在合作化年代,社会事件对“农民画活动”和“农民画”产生了重要的影响,以邳县翻身农民张友荣为代表创作的“农民画”的出现,首先反映了在合作化时期的社会事件中,他们寻找到了用图画的方式为社会服务,通过图画来维护集体,这种以农民为创作主体、选择图画宣传的方式,是主流文化向乡村输入的一个再合适不过的切入点,为什么要选择图画这种方式?当时乡村中的农民大都不识字,以非文字为主的民间文化在乡村占据主导,主要依靠口传与图形叙事方式来进行伦理教化传承,如民间故事、传说、戏曲、民歌、木版年画等形式,形成了与主流文化相对应的民间文化系统。而建国初期国家意识形态要向大都为文盲的、以农民为主体的乡村社区进行推布,用文字为主的主流文化的传播方式显然是不太行得通的,前文中提到的陈楼乡新胜一社俱乐部在黑板报上用文字进行宣传起不到效果的事例就足以说明这一点,所以主流文化只有在与以口传与图形叙事方式为主的民间文化相结合,才能在乡村文化空间中找到自身的定位和价值,艺术和社会、生产的功能才能在这里开始显现、生效并产生有力的社会影响。其次是 “农民画活动”的产生,其目的是为社会、为生产服务、宣传社会主义、集体主义意识,批判小农意识,帮助农民树立为集体谋利益的思想。

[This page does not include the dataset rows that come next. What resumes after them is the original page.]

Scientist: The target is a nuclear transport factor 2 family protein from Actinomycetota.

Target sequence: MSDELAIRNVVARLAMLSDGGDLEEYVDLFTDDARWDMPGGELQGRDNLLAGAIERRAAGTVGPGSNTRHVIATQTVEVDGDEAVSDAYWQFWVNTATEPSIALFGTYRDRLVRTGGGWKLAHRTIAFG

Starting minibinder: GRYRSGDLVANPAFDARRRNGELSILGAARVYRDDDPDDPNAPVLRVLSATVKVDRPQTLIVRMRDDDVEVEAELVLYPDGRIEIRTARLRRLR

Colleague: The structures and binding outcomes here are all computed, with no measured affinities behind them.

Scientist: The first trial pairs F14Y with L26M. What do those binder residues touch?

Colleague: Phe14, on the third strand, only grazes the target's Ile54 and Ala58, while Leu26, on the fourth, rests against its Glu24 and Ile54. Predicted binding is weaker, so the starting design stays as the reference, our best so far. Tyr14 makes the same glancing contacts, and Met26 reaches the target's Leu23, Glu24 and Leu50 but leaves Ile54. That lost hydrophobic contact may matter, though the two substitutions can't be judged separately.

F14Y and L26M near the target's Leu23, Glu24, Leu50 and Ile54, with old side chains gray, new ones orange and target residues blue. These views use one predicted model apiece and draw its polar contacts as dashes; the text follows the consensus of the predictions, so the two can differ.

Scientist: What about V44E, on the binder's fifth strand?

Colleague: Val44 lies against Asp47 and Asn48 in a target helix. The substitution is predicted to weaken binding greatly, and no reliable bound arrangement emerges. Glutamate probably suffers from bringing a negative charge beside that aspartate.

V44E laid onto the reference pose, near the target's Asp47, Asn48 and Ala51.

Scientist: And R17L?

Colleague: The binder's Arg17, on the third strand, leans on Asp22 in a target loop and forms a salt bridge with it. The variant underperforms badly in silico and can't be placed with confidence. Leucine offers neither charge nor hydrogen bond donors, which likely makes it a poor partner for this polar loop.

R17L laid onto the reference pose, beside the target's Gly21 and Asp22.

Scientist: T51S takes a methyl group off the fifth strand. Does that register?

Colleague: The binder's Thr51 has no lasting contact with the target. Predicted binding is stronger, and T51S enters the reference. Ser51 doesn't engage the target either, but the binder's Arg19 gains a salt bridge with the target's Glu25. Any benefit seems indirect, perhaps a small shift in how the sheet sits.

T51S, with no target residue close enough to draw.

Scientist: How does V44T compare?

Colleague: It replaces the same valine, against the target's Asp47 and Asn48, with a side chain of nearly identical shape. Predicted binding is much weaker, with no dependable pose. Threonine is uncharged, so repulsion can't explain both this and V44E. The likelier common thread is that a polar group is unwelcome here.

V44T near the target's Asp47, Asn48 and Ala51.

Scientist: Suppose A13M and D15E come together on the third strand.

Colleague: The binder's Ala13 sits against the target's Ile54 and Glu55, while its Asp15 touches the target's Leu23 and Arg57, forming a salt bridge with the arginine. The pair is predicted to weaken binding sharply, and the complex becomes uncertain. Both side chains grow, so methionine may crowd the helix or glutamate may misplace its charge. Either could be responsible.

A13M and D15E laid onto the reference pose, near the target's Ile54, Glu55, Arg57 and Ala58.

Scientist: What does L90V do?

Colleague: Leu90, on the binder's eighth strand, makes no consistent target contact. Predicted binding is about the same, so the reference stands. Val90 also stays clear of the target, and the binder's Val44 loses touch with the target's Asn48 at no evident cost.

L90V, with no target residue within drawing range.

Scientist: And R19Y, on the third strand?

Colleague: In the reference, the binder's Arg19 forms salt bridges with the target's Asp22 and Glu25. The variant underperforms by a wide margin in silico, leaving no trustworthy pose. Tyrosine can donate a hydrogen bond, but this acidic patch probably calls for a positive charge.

作为以农民为主体的“农民画”与传统的民间美术相比较,虽然都是出自农民之手,但二者关系却是大相径庭,前者是在看似偶发其实是在社会政治的强力之下,必然发生的结果,带有强烈功利主义色彩。而后者则是传统农耕社会民俗节令中一种约定俗成的产物,它们完全不属于一个观念价值体系范畴。邳县这一时期的“农民画活动”总的特点是处于寻找一种绘画方式与官方主流理念来相互融合,强化绘画的教育功能、社会功能,为建立乡村社区文化新的模式和规范提供了一种可能。另外也应该看到,邳县开展的“农民画活动”,使美术在群众中进一步得到了普及,虽然这种活动是出于政治上的需要,但客观上加强了美术在乡村社区中的影响力,在组织发动中探索的一些经验和活动辅导中的一些制度安排上,具有一定的借鉴意义。